In the 14 years that have followed, whenever I have been in a crowd, I have played out in my head how I would escape if it became necessary.  It never occurred to me that I would ever have to put those thoughts to use.

I am sure the people at the country music festival last night in Las Vegas didn't think of it as they ran for cover from automatic weapon fire raining down on them from 30+ stories above.  I seriously have chills typing those words.

I sat in an arena a little over a month ago to see Tim McGraw and Faith Hill.  Made my mental note of the exits and remembered where Chris had parked the car. 

I've been to NASCAR races with 100,000 (or more) of my closest friends (for the day).  Remembering the plan...run away from gunfire, toward an explosion.  My instinct thinks I should run away from the explosion.  WHY DO I NEED TO DEBATE THIS IN MY HEAD???? 

What would you do? 

We could debate gun control in the US.  However, I know the definition of insanity.

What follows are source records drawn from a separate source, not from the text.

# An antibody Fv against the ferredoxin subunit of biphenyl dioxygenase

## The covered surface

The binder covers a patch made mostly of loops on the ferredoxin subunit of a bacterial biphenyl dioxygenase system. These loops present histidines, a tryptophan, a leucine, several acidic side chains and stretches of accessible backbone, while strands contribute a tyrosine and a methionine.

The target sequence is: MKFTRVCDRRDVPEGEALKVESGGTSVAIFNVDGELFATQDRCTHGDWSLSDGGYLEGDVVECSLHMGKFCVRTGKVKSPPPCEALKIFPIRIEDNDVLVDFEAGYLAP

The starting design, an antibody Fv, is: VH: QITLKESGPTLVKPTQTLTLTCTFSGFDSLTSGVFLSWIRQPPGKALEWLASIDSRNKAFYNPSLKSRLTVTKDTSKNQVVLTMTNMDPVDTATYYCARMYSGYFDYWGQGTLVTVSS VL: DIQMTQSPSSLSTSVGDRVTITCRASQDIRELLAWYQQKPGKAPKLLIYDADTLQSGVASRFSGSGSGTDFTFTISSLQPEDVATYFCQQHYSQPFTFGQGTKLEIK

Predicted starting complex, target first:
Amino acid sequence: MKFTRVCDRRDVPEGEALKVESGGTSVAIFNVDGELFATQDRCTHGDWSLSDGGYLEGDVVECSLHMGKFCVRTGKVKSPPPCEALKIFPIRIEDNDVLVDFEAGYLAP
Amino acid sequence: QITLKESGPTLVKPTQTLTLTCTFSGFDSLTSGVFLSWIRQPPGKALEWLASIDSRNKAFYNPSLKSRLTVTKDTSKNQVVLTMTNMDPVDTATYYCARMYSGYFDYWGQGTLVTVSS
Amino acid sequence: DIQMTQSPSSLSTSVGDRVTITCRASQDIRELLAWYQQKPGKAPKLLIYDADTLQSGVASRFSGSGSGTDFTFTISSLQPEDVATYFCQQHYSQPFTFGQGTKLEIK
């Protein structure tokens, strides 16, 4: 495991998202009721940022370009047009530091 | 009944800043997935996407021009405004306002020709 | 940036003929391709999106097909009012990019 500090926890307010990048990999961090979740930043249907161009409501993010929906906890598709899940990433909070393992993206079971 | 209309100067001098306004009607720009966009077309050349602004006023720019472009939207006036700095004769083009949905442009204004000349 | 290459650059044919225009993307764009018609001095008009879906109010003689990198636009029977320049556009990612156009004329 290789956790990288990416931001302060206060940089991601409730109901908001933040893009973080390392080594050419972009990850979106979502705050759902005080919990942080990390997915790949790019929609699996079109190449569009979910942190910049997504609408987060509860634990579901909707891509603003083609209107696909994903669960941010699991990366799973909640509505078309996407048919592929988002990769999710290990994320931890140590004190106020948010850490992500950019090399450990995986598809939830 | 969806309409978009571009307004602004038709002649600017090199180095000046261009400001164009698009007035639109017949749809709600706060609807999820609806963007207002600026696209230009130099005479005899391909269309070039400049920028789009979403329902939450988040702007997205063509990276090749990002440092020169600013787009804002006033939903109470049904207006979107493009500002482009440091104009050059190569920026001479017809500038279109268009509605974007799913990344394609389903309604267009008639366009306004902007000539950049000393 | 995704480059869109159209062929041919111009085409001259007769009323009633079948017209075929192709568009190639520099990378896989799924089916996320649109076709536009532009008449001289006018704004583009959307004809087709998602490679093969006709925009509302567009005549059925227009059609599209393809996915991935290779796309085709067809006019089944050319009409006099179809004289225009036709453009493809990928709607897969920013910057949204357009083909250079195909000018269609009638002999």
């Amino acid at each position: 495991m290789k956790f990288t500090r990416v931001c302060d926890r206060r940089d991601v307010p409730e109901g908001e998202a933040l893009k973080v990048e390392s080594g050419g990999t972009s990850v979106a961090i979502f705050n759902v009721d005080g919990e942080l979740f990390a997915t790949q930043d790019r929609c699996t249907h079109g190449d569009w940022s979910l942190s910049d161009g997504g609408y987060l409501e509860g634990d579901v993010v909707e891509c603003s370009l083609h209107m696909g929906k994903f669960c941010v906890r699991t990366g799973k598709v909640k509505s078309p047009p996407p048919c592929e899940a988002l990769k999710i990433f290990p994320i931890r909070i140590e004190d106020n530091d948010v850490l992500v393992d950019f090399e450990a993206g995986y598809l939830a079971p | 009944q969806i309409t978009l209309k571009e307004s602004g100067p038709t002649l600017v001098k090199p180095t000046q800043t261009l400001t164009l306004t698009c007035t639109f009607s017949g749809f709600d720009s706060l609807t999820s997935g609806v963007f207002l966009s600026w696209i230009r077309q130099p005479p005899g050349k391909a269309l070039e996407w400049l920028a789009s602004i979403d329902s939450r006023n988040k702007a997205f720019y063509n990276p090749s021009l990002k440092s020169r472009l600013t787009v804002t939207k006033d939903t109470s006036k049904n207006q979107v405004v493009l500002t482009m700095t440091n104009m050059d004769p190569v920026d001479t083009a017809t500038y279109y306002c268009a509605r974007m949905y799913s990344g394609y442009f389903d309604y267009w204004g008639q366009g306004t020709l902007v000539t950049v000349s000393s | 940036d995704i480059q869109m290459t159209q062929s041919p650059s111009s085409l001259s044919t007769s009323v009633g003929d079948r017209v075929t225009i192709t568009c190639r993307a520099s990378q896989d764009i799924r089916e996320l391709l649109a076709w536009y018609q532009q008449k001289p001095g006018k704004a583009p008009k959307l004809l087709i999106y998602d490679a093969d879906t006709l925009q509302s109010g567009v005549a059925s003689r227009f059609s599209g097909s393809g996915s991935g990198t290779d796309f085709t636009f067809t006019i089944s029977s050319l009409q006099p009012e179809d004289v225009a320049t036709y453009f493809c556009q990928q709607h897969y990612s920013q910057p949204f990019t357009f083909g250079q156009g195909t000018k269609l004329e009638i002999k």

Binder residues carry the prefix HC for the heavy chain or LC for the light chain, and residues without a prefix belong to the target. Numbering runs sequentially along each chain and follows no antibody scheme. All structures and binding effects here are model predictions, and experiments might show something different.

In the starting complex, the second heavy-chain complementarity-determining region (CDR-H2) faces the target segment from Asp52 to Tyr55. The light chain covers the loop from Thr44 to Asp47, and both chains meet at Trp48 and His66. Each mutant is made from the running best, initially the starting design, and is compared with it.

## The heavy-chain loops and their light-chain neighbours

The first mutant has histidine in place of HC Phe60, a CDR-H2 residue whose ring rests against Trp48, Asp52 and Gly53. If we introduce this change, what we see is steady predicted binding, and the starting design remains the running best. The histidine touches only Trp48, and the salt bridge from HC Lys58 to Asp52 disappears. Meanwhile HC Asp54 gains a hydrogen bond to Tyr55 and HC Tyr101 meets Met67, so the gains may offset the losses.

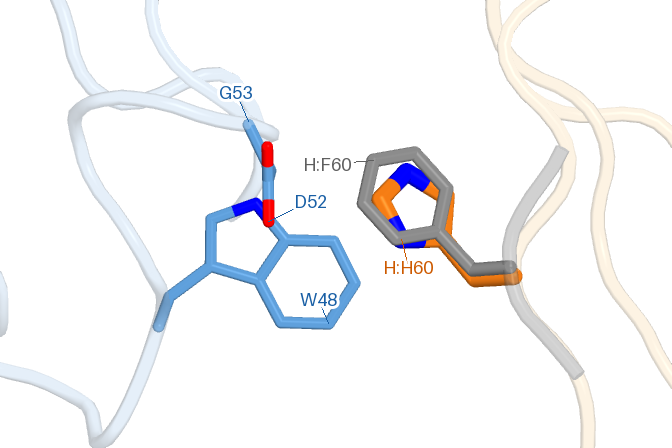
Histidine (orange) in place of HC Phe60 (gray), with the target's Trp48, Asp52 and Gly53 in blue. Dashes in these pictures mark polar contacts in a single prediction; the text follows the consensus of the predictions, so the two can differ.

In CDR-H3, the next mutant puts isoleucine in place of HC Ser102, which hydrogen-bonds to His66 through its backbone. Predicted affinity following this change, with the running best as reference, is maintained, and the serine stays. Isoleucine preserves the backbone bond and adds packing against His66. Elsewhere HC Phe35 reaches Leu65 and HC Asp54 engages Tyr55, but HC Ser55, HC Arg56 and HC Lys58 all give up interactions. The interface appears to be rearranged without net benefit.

For those who think that restricting weapons of war from the average citizen is an infringement of their rights, please tell me, what will it take for you to think rationally about this?  Will it take getting a phone call that it's your child at a concert, a movie, IN SCHOOL?  Please tell me.  Your rights don't mean anything if you're dead in a pool of your own blood.

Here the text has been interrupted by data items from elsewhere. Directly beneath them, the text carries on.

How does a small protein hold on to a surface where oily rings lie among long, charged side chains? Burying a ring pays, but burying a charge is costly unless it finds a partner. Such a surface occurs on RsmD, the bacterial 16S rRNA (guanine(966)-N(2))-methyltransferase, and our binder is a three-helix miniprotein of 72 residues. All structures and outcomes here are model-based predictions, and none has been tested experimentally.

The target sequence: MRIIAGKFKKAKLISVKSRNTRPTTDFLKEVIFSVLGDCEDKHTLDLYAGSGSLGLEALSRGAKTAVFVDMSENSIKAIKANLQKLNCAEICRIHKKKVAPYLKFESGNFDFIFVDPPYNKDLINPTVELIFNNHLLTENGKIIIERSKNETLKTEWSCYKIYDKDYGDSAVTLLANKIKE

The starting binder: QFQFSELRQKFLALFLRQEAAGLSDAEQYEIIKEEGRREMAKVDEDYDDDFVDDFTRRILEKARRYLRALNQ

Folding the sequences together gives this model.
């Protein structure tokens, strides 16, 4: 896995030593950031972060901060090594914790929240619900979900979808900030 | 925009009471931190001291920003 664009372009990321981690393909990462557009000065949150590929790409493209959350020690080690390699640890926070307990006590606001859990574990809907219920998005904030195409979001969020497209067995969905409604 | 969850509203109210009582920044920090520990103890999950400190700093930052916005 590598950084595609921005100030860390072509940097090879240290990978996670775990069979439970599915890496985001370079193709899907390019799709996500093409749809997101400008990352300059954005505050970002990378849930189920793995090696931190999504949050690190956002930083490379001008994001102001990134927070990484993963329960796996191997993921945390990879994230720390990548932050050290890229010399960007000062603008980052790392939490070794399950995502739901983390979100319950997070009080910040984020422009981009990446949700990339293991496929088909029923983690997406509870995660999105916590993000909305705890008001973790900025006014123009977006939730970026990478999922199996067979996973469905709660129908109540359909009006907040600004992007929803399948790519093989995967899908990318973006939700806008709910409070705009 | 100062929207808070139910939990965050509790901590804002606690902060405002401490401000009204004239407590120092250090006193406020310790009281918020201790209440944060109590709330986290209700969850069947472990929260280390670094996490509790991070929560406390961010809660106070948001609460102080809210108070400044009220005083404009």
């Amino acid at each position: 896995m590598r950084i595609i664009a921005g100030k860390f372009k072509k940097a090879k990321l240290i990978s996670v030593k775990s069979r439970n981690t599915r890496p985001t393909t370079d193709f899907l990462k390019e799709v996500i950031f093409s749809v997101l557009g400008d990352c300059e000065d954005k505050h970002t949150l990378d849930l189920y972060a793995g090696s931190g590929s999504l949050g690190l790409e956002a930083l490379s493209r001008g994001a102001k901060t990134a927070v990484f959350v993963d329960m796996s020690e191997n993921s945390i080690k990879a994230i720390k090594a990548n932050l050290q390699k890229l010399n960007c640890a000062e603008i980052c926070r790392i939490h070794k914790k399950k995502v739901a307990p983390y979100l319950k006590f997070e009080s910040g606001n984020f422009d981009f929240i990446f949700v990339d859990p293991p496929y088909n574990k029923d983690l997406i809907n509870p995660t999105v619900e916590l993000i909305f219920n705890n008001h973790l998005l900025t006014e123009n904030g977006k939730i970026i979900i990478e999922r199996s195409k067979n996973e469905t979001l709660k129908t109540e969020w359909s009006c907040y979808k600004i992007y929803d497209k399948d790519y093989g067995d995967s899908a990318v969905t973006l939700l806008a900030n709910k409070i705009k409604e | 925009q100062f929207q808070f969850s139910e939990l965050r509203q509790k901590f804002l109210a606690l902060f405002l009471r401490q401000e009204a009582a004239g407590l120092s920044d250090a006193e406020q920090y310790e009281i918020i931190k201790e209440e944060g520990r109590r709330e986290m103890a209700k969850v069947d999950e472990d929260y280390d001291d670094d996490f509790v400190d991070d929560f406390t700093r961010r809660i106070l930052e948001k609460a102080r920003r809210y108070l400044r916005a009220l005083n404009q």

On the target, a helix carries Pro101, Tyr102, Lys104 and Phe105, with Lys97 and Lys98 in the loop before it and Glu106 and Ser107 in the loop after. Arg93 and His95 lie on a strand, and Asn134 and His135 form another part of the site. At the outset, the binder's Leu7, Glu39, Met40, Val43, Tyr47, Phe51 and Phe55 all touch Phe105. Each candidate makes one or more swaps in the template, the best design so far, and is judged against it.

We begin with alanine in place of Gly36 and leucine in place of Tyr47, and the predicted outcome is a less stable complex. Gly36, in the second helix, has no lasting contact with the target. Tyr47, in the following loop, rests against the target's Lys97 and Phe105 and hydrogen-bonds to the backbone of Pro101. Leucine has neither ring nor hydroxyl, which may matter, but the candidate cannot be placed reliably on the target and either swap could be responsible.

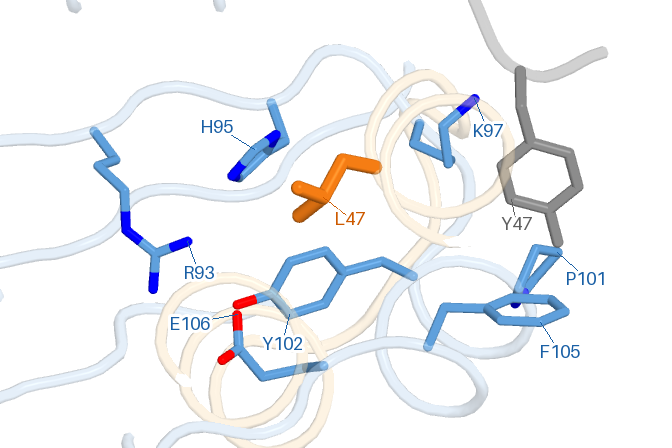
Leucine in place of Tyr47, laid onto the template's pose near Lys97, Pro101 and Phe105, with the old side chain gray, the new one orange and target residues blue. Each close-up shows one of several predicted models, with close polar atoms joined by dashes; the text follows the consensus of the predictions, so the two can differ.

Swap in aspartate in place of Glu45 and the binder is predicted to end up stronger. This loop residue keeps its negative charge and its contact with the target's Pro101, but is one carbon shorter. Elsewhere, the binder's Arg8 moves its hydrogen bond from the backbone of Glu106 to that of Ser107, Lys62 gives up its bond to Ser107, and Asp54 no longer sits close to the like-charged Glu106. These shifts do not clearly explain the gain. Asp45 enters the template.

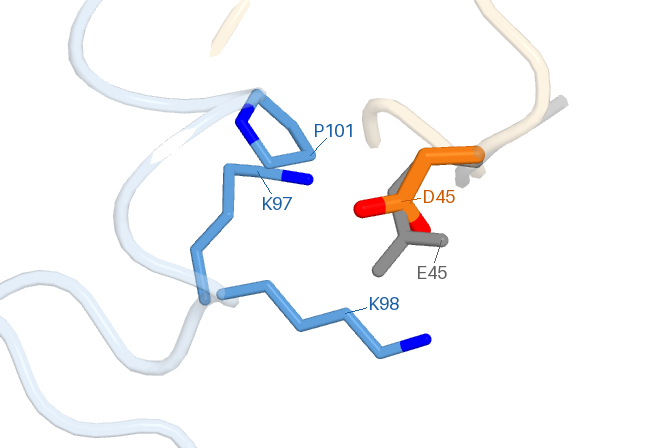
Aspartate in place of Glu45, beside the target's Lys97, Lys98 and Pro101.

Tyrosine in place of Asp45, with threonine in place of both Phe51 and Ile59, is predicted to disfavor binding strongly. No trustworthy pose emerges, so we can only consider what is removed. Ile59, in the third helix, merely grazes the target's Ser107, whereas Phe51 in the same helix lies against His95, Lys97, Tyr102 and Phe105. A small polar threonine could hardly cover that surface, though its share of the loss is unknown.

Does anyone else find it ironic that a lot of gun rights supporters also consider themselves "pro-life".  You cannot truly be both. 

To paraphrase a friend, if you want a gun to hunt, for protection in your home, for your collection; by all means have a gun.  But we as citizens of this country need to protect ourselves and others from lunatics who can buy weapons of mass destruction as easily as they can buy groceries.

Congress needs to stop kowtowing to the gun lobby. 

We also need to take a good hard look at mental healthcare in this country.

It's not about gun control today, though.

It's about the victims

Those killed
Those wounded
Those who will have nightmares for years to come
Those who were there and who will never attend another concert because of fear

It's about the first responders
It's about those who gave blood
Those who gave comfort

Hold your loved ones close today.  Be thankful you're alive and well.  Comfort those you know that aren't as lucky.  Be kind, be aware, be smart.